[AVAILABLE DATA — start]

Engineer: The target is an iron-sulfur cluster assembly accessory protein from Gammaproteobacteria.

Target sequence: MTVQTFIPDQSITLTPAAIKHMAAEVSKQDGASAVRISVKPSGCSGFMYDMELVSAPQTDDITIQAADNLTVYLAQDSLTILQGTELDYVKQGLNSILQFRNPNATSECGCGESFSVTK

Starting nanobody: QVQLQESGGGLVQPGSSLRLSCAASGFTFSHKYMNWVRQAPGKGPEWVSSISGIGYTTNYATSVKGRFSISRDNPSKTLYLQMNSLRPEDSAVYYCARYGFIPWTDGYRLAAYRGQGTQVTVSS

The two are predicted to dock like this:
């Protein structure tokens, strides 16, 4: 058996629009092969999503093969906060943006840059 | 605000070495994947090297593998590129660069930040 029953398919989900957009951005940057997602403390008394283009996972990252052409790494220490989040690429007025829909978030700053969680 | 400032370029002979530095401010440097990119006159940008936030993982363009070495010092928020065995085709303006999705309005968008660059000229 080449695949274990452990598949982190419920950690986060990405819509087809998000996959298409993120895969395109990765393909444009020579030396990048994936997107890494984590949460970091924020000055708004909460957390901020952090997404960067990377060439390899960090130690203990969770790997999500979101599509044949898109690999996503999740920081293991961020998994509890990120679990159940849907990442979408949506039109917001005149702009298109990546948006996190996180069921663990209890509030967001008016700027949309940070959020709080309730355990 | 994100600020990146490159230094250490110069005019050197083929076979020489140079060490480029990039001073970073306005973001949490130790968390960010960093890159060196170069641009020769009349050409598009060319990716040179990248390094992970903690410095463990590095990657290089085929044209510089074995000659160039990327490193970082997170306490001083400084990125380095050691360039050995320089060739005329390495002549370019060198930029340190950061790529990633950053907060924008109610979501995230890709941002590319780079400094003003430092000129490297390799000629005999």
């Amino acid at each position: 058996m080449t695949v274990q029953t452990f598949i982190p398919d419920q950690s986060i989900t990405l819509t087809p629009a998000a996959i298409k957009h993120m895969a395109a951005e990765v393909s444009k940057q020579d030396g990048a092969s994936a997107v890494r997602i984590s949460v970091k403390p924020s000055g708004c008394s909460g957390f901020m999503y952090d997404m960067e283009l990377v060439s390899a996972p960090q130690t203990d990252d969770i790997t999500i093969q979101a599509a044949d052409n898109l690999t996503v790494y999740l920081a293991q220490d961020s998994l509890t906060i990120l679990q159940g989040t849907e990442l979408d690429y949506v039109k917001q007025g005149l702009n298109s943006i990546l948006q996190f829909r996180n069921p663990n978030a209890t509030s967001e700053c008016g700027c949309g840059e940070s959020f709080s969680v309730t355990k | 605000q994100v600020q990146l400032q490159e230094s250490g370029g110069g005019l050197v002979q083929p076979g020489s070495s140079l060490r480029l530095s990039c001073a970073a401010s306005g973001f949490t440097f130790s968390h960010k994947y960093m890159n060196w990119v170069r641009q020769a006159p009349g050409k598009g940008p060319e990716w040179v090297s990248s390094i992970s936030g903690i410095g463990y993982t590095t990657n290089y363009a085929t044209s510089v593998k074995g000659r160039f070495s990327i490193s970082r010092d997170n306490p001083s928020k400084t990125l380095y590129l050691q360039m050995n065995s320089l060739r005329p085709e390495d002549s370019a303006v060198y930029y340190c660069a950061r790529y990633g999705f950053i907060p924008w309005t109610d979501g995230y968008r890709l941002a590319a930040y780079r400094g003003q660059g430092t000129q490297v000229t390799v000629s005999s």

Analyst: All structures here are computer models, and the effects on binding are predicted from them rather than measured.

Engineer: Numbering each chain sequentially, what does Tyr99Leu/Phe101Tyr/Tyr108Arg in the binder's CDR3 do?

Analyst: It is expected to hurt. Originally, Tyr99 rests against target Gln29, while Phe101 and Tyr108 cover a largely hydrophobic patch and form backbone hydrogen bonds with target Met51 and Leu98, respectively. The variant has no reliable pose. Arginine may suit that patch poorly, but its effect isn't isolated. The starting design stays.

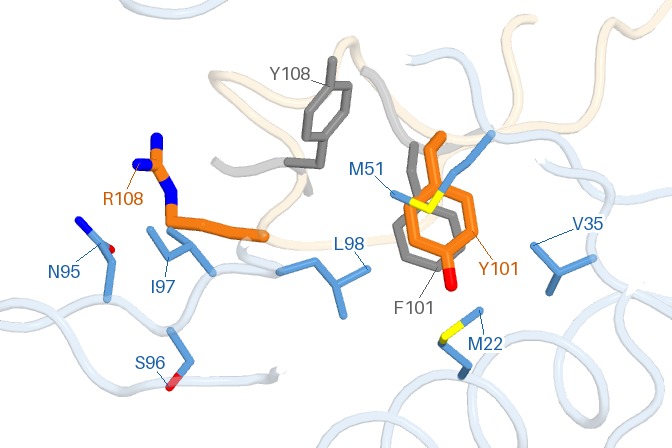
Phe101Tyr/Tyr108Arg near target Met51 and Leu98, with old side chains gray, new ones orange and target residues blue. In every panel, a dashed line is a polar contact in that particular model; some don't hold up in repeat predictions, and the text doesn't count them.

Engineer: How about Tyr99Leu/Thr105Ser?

[AVAILABLE DATA — finish]

* _ABOUT THIS EXERCISE_: Wherever the string "predicted" is found in the entries, copy the line it sits in.

* _EXERCISE RESULT_:
The two are predicted to dock like this:
Analyst: All structures here are computer models, and the effects on binding are predicted from them rather than measured.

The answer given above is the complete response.